121.840 Welles, Sumner/8: Telegram

The Chargé in France (Murphy) to the Secretary of State

196. The Havas Agency gave out this afternoon the following semi-official statement of the French Government’s views.

“The purpose of the mission with which Mr. Welles has just been charged is clearly understood in Paris. This initiative is connected with that taken by the President of the United States in December in sending Mr. Myron Taylor as personal ambassador near the Pope.5

Mr. Sumner Welles can be sure of being received in France with the same sentiments as those inspired by the various messages of the President of the United States.

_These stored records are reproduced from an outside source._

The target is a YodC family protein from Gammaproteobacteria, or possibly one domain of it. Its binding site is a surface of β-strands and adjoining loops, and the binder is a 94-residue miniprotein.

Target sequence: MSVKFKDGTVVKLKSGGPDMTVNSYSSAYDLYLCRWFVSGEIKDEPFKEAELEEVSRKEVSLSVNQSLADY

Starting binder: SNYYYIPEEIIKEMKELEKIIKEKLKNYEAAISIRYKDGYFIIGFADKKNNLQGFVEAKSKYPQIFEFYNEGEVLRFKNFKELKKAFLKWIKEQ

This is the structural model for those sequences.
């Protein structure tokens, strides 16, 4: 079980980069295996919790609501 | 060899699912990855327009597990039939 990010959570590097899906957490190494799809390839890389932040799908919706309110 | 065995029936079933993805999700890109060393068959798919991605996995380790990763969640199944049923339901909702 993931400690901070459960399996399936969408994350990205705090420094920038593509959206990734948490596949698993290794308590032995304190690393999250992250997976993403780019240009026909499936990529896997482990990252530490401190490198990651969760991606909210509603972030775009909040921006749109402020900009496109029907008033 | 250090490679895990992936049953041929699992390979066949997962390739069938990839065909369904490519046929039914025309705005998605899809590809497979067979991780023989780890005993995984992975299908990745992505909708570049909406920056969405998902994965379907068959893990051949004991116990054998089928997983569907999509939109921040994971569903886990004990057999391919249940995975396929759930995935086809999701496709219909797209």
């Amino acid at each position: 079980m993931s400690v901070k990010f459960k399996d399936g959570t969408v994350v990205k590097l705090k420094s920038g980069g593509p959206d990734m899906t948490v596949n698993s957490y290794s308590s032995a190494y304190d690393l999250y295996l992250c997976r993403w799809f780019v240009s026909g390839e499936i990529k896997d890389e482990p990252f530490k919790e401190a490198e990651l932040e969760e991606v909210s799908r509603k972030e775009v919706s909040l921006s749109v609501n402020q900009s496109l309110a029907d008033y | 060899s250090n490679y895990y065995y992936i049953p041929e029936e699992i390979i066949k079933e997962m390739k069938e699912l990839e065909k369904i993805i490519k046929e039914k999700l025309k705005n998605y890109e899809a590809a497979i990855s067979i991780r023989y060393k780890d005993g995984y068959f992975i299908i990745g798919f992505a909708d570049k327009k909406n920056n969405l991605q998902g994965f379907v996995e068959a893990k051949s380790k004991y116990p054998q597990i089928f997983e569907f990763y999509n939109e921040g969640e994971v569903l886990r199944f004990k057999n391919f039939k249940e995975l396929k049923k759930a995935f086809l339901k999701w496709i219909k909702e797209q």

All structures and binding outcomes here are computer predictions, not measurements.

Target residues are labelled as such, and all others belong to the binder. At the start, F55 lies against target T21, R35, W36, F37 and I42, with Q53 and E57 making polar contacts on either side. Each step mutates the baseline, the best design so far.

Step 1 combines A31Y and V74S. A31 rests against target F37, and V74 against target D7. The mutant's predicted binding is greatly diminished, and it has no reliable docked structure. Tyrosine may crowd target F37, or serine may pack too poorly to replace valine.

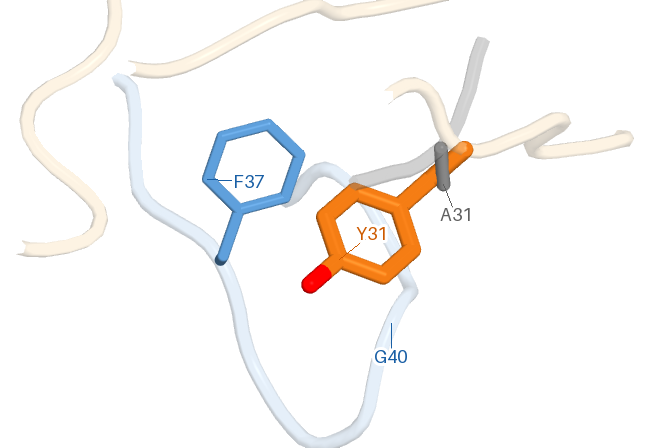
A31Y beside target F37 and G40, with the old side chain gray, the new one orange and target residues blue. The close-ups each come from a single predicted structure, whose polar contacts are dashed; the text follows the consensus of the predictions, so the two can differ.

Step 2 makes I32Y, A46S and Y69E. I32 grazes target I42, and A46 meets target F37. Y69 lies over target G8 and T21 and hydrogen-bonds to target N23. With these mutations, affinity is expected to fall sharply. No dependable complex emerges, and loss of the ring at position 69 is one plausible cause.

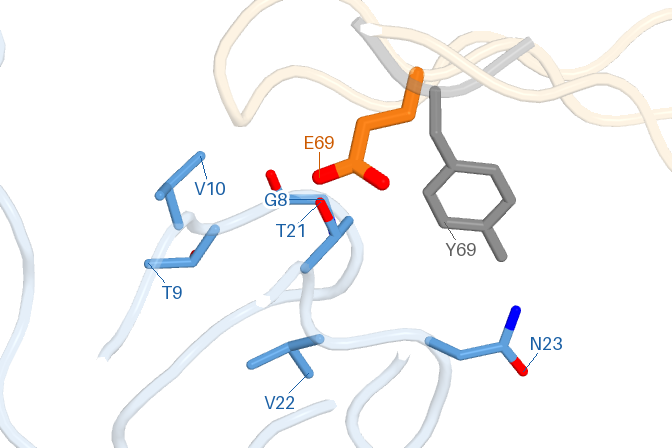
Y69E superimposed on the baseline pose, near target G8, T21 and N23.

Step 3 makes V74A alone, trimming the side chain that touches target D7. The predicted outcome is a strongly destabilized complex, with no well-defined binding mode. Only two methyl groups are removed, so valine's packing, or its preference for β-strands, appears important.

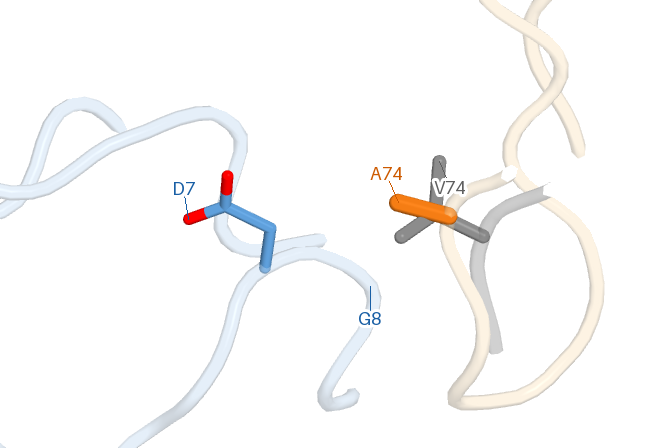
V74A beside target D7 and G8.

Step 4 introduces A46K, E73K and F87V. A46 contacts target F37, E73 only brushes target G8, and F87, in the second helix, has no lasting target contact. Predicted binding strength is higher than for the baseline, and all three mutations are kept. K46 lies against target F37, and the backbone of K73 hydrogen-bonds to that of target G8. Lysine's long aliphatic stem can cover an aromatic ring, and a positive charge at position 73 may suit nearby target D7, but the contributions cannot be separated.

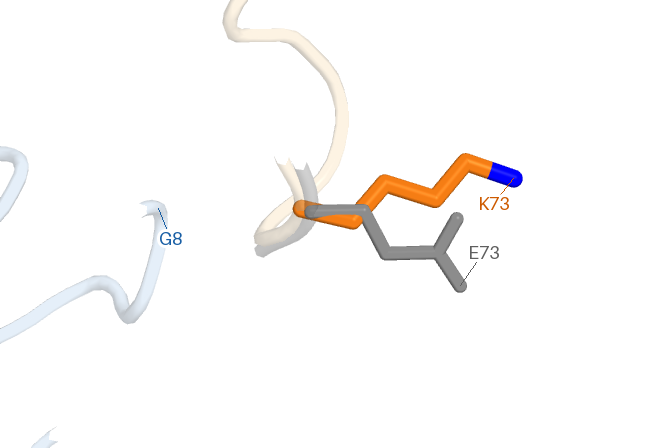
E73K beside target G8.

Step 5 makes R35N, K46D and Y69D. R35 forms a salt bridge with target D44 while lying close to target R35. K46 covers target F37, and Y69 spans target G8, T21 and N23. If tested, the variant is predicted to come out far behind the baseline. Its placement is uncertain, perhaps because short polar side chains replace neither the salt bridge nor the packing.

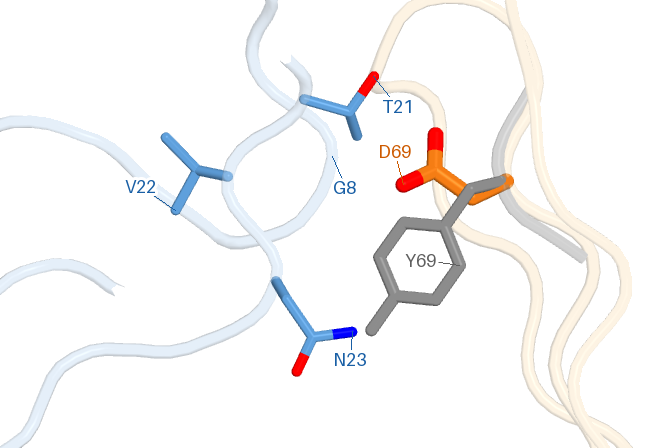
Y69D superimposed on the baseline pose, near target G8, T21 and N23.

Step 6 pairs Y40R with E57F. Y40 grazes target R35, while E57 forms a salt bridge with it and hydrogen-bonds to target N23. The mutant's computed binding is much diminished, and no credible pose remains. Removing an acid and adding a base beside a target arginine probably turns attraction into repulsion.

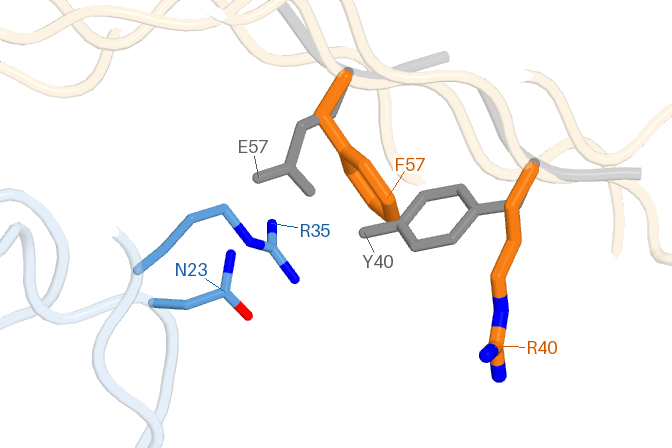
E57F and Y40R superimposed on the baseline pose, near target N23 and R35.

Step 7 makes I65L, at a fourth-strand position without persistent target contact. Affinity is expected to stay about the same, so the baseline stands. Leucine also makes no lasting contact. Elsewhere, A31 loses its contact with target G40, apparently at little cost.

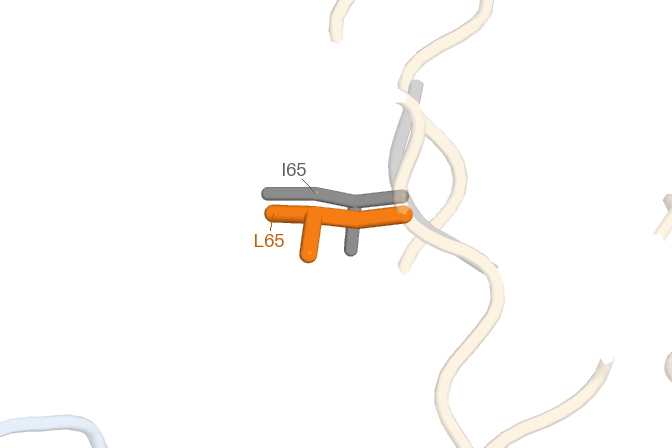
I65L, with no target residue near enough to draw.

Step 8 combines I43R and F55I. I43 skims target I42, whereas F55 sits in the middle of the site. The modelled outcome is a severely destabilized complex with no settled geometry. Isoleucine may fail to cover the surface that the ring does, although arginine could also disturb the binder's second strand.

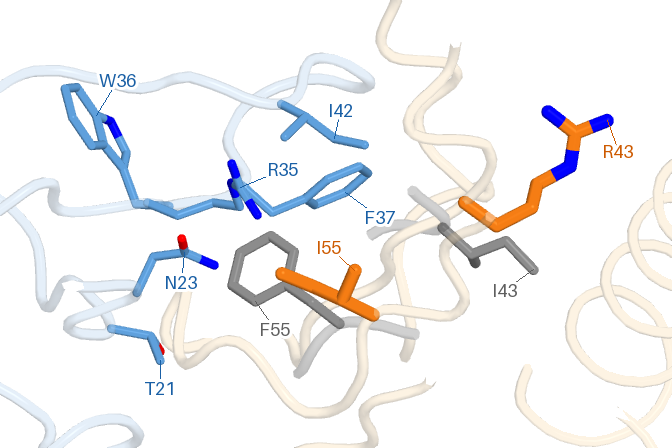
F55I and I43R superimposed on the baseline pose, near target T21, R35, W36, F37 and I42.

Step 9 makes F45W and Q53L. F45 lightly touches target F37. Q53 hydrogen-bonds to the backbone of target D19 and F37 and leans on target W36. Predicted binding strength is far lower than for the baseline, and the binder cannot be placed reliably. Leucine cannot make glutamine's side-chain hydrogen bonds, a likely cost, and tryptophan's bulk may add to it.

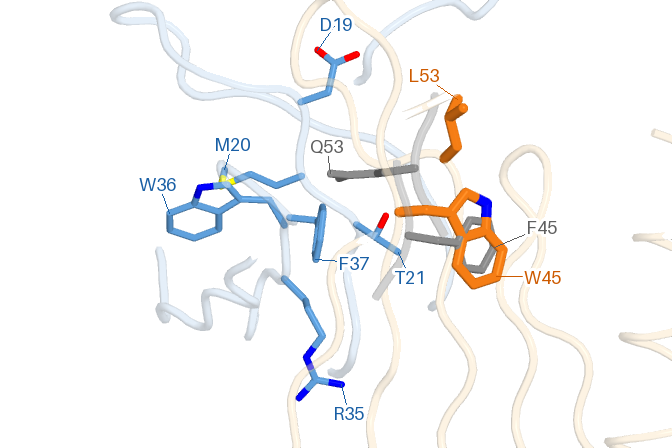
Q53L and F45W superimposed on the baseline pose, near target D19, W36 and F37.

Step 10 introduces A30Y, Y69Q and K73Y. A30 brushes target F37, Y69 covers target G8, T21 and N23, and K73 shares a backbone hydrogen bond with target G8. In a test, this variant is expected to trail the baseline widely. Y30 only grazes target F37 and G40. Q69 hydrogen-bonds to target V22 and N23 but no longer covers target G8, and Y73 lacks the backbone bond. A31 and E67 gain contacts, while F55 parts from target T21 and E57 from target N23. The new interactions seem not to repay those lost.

At the same time it is learned that the Secretary of State, Mr. Cordell Hull, is engaged in conversations with certain neutral states relative to the economic organization of the world after the war.6

Informed circles emphasize that these two American initiatives are essentially distinct and apart. While Mr. Sumner Welles is sent to those countries that are belligerents, not as a mediator or even as a messenger between the different capitals but to make a general report to Washington on war conditions, Mr. Cordell Hull is consulting the neutrals on the future organization of peace. These are two separate fields, as M. Daladier7 clearly pointed out in his speech in the Senate at the end of December.

[Page 6]

England and France actually seek by victory of their arms to obtain “material and positive guarantees” of peace without which no stable organization of international relations could be established, either in the political or economic field. These are the preliminary conditions to all negotiations and it is this aspect of the problem that Mr. Sumner Welles is charged with studying.

The economic or other plans that could be envisaged in the course of the exchange of views that the Department of State is engaged in which [with] the neutrals could be realized in concrete form only if the recurring menaces to peace of which the English Laborites spoke in their recent proclamation are definitely eliminated from the horizon.

It is evident from the French point of view that the constant peril of a Germany that periodically subjects Europe to war crises for purely political and imperialistic reasons must be wiped out before the world of the future can take contractual form.”

Murphy
  1. See pp. 123 ff.
  2. See pp. 117 ff.
  3. Edouard Daladier, French Premier, Minister of War, and Minister for Foreign Affairs.